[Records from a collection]
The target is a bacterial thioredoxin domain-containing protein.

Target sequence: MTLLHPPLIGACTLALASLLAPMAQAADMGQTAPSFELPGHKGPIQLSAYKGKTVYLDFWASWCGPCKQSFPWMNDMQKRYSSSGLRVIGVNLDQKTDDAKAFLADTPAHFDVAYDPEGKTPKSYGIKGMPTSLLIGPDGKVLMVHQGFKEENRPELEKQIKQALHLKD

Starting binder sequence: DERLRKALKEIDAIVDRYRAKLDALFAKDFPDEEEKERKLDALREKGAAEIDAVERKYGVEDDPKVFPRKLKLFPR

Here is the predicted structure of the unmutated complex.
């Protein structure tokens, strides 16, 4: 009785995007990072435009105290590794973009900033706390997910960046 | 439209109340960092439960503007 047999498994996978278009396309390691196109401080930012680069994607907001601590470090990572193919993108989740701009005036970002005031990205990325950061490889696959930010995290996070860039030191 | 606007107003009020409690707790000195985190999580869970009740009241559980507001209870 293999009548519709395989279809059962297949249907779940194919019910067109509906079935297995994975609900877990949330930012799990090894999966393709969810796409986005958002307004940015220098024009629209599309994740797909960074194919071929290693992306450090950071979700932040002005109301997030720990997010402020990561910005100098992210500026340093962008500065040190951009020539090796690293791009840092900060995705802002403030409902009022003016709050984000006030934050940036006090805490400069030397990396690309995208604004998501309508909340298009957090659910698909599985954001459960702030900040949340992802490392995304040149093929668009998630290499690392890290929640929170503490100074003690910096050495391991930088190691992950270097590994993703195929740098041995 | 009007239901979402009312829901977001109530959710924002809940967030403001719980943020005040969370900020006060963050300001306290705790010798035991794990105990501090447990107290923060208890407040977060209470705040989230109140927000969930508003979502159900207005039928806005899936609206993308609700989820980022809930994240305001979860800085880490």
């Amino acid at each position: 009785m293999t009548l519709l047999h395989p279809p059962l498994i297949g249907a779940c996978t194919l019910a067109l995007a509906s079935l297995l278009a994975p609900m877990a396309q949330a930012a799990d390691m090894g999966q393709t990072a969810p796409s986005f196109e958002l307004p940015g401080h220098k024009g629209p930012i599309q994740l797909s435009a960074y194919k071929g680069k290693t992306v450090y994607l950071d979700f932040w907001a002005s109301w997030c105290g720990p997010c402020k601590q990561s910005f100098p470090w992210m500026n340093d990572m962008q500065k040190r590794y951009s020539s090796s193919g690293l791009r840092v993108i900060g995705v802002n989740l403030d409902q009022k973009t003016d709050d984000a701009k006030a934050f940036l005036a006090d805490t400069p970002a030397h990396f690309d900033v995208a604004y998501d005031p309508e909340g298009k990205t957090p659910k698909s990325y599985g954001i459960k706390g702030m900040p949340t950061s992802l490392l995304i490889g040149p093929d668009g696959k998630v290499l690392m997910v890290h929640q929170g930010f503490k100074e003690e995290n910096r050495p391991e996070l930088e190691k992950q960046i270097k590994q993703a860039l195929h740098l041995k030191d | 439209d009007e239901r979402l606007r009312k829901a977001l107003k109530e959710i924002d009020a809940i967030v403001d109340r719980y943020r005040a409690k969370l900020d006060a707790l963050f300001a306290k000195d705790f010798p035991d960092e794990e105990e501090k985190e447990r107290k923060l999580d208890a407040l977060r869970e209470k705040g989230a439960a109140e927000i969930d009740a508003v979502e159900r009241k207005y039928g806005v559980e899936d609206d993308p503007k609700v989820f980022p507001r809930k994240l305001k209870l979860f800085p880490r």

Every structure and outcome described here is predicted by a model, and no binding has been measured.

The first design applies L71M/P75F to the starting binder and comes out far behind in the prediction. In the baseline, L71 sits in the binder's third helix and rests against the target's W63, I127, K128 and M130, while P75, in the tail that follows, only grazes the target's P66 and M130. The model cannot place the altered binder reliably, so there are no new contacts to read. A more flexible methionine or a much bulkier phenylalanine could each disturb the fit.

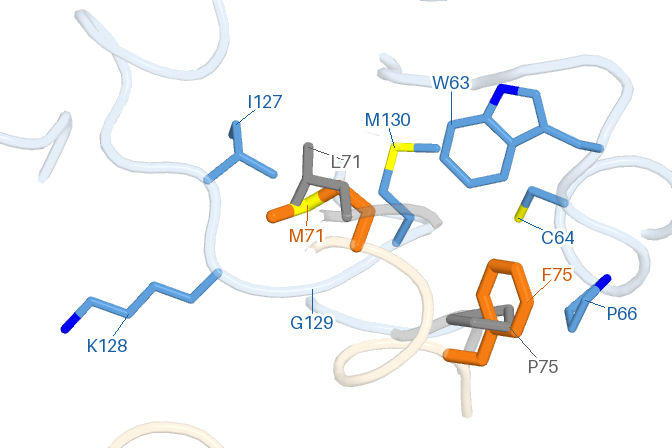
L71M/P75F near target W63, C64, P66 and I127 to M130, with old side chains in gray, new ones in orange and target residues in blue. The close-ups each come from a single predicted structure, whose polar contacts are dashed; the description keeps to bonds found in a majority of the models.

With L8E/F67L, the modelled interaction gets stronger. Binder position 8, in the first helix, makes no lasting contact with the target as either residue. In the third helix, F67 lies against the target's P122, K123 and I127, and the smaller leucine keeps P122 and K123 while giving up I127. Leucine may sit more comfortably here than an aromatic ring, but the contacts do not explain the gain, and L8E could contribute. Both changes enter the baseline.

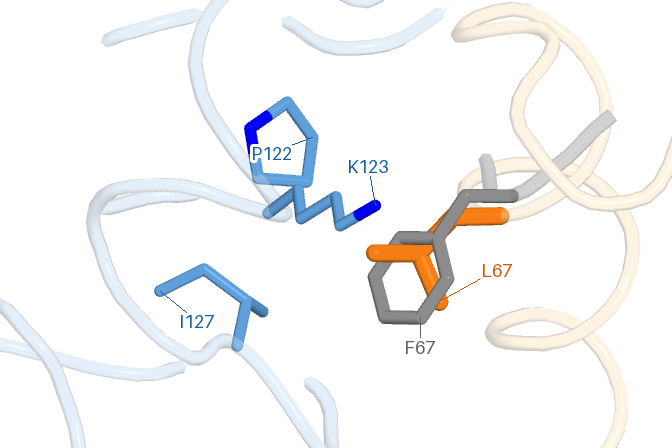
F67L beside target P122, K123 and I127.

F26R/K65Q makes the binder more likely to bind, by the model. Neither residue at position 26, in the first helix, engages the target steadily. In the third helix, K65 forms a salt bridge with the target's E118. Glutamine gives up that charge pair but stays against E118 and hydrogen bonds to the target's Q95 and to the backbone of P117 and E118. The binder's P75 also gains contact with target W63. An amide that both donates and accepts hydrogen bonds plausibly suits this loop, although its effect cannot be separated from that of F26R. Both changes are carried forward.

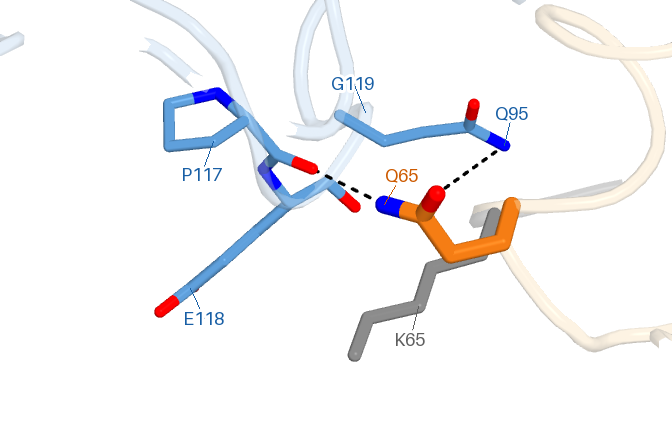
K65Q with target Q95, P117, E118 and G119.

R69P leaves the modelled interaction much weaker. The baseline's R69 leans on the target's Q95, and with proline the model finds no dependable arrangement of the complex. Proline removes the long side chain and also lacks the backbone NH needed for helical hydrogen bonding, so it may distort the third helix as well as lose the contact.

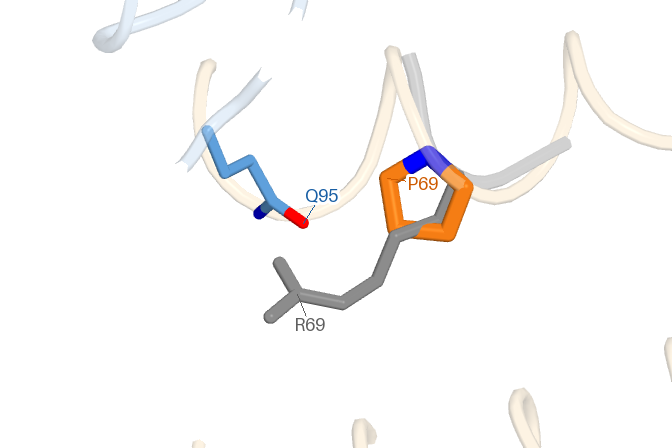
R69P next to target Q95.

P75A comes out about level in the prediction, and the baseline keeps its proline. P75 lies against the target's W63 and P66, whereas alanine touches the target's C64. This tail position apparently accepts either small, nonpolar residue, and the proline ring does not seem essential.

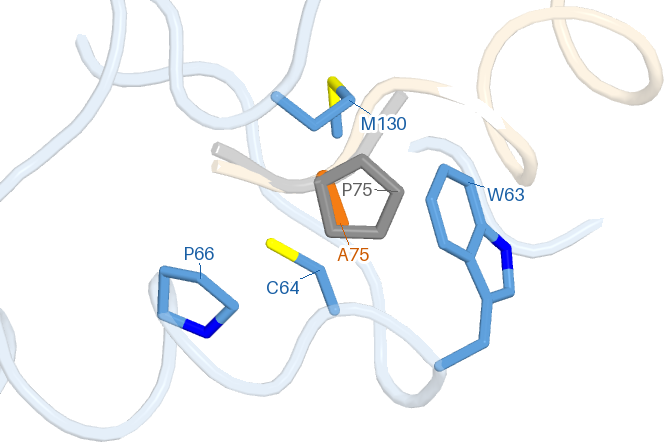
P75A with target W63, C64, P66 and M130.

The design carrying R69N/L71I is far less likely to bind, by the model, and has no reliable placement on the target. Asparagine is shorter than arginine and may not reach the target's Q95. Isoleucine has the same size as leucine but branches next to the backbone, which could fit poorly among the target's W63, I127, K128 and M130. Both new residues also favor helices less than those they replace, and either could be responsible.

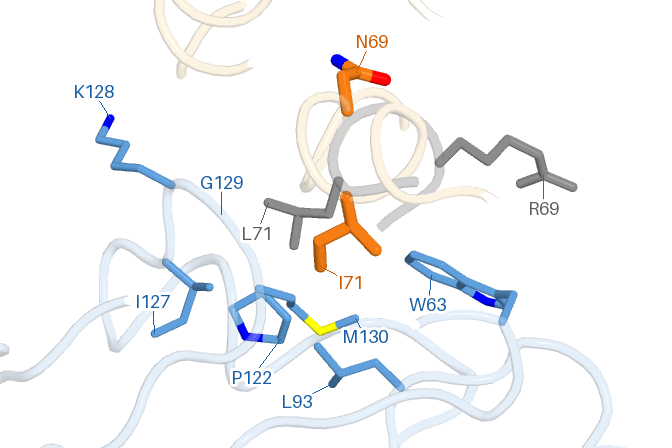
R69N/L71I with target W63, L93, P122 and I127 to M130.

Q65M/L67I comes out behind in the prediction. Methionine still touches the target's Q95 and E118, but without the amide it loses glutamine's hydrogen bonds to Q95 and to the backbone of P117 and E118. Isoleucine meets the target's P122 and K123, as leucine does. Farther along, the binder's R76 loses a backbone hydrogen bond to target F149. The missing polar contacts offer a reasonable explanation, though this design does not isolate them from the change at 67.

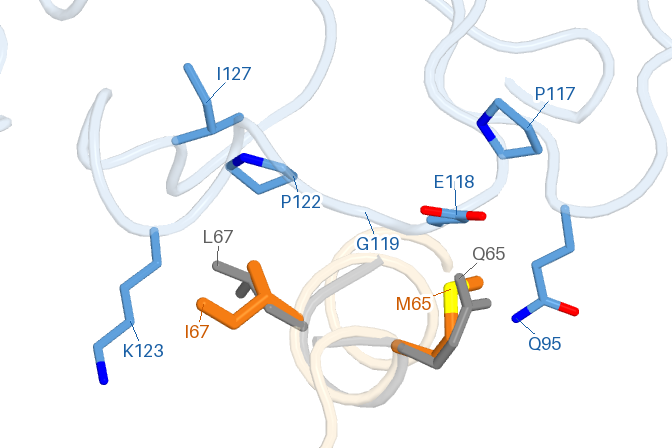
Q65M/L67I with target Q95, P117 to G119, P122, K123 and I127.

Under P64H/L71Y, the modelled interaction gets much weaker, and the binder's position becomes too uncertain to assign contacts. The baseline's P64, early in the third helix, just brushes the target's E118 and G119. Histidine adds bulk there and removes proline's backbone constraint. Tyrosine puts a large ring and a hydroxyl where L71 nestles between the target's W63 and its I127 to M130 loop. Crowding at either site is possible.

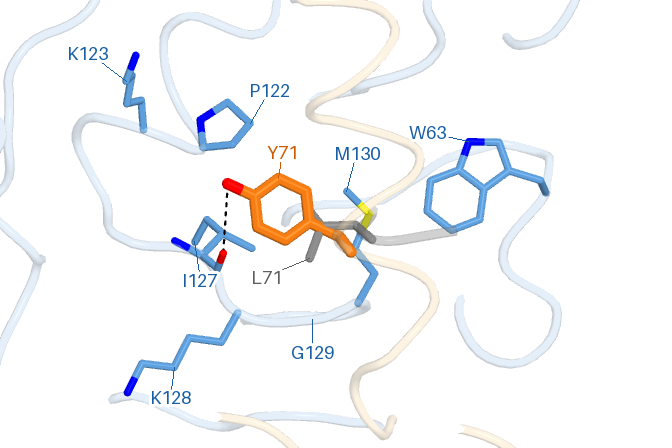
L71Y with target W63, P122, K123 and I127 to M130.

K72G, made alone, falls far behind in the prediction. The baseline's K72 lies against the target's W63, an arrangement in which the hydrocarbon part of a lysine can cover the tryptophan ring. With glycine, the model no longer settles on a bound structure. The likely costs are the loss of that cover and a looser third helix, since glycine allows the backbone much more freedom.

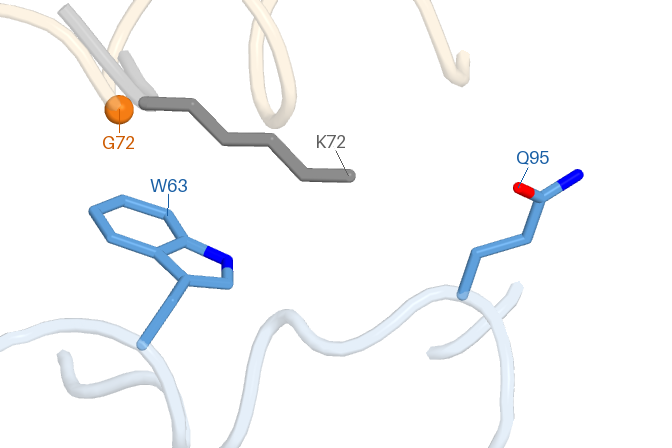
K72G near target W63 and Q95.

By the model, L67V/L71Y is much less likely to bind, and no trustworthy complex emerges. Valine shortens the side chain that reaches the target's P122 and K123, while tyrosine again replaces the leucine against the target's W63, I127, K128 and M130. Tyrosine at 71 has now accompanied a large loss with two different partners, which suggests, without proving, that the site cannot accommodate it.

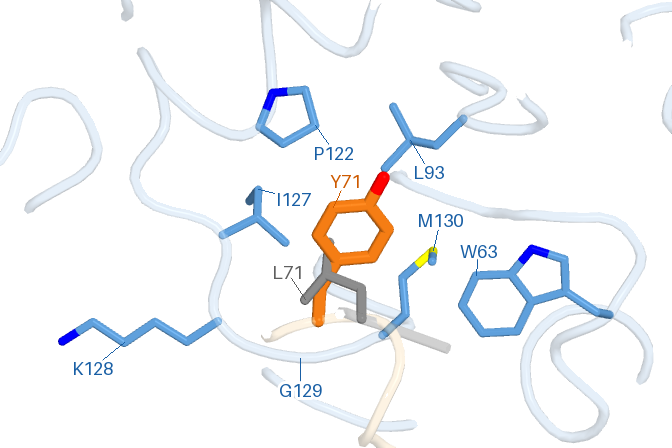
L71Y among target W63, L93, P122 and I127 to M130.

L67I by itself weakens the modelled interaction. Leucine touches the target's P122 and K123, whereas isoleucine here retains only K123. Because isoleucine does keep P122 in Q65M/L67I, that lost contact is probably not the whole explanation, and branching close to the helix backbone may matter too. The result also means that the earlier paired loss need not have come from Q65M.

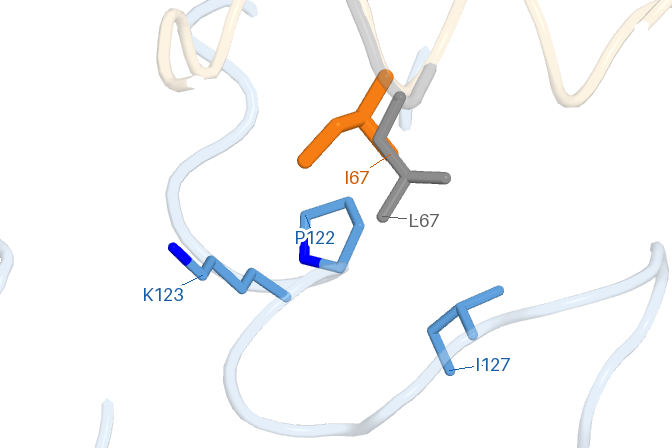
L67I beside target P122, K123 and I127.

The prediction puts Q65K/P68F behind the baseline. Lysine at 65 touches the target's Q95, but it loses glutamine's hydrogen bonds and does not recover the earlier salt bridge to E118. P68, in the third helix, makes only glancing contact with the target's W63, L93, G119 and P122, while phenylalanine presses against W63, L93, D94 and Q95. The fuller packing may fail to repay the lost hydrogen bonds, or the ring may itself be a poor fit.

▶ _AIM OF THE EXERCISE_:
Copy word for word the lines of the records above from the one with "R69P next to target Q95." up to and including the one with "P75A with target W63, C64, P66 and M130.". Skip the pictures.

▶ _EXERCISE ANSWER_:
R69P next to target Q95.

P75A comes out about level in the prediction, and the baseline keeps its proline. P75 lies against the target's W63 and P66, whereas alanine touches the target's C64. This tail position apparently accepts either small, nonpolar residue, and the proline ring does not seem essential.

P75A with target W63, C64, P66 and M130.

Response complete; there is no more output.